[Records excerpted from a collection]

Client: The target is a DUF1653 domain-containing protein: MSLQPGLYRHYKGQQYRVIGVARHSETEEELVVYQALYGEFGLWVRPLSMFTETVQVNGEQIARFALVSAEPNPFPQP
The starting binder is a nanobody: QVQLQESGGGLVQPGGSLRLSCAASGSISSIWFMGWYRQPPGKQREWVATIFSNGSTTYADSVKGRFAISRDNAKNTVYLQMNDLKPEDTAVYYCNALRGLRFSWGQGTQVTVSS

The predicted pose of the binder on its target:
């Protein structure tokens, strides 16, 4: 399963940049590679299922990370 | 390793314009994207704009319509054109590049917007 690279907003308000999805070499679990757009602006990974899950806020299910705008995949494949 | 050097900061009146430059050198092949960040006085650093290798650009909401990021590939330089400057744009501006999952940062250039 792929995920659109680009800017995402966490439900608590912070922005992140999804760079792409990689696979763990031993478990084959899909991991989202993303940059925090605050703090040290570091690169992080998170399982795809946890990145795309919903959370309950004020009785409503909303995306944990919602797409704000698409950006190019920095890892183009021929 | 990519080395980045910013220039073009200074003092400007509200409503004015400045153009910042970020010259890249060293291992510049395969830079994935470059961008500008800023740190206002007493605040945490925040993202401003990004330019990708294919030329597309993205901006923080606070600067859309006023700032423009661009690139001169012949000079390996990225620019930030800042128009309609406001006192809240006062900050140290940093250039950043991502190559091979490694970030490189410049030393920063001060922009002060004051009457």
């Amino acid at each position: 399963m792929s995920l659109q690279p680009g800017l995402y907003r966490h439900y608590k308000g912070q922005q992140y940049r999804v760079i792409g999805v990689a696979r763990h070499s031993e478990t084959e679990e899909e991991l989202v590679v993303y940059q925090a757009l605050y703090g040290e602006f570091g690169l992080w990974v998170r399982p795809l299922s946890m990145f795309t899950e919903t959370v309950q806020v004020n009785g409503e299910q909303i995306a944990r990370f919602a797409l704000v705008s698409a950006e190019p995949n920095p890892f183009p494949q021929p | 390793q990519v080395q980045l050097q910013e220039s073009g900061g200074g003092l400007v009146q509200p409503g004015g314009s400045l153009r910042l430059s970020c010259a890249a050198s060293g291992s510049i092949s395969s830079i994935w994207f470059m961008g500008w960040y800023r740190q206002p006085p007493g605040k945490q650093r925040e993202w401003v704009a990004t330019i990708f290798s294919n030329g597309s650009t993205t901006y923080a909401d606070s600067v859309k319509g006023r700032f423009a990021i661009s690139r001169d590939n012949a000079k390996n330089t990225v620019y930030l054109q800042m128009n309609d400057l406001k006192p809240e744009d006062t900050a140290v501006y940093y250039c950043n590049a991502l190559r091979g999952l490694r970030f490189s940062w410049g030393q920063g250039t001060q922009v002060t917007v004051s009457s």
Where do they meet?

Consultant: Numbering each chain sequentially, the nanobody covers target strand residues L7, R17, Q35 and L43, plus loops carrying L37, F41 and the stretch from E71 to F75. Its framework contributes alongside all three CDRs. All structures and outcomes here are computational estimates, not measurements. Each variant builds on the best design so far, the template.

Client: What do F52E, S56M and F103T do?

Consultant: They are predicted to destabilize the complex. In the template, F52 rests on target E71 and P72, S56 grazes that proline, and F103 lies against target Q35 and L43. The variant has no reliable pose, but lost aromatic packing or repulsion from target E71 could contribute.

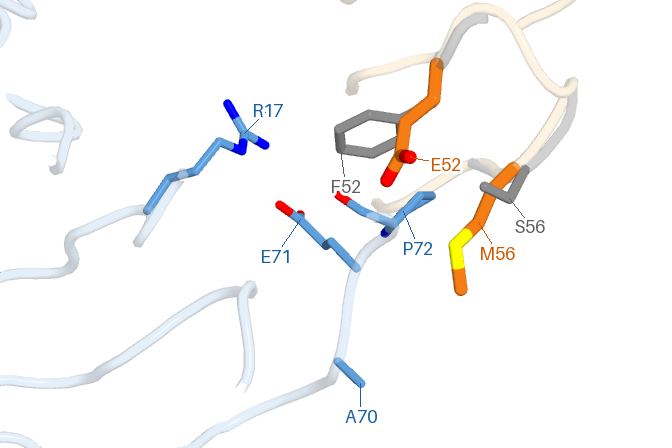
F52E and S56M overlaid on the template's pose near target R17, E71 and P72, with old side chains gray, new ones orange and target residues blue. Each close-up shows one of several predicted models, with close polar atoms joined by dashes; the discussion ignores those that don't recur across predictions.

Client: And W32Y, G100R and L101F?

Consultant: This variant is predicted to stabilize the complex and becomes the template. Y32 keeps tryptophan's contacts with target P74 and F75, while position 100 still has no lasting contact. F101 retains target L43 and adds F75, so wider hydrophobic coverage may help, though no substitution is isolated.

■ **Task requirements**:
Please copy the lines in the records above between the one holding "The predicted pose" and the one holding "structure tokens, strides", inclusive, exactly and with no other line.

■ **Reply**:
The predicted pose of the binder on its target:
């Protein structure tokens, strides 16, 4: 399963940049590679299922990370 | 390793314009994207704009319509054109590049917007 690279907003308000999805070499679990757009602006990974899950806020299910705008995949494949 | 050097900061009146430059050198092949960040006085650093290798650009909401990021590939330089400057744009501006999952940062250039 792929995920659109680009800017995402966490439900608590912070922005992140999804760079792409990689696979763990031993478990084959899909991991989202993303940059925090605050703090040290570091690169992080998170399982795809946890990145795309919903959370309950004020009785409503909303995306944990919602797409704000698409950006190019920095890892183009021929 | 990519080395980045910013220039073009200074003092400007509200409503004015400045153009910042970020010259890249060293291992510049395969830079994935470059961008500008800023740190206002007493605040945490925040993202401003990004330019990708294919030329597309993205901006923080606070600067859309006023700032423009661009690139001169012949000079390996990225620019930030800042128009309609406001006192809240006062900050140290940093250039950043991502190559091979490694970030490189410049030393920063001060922009002060004051009457």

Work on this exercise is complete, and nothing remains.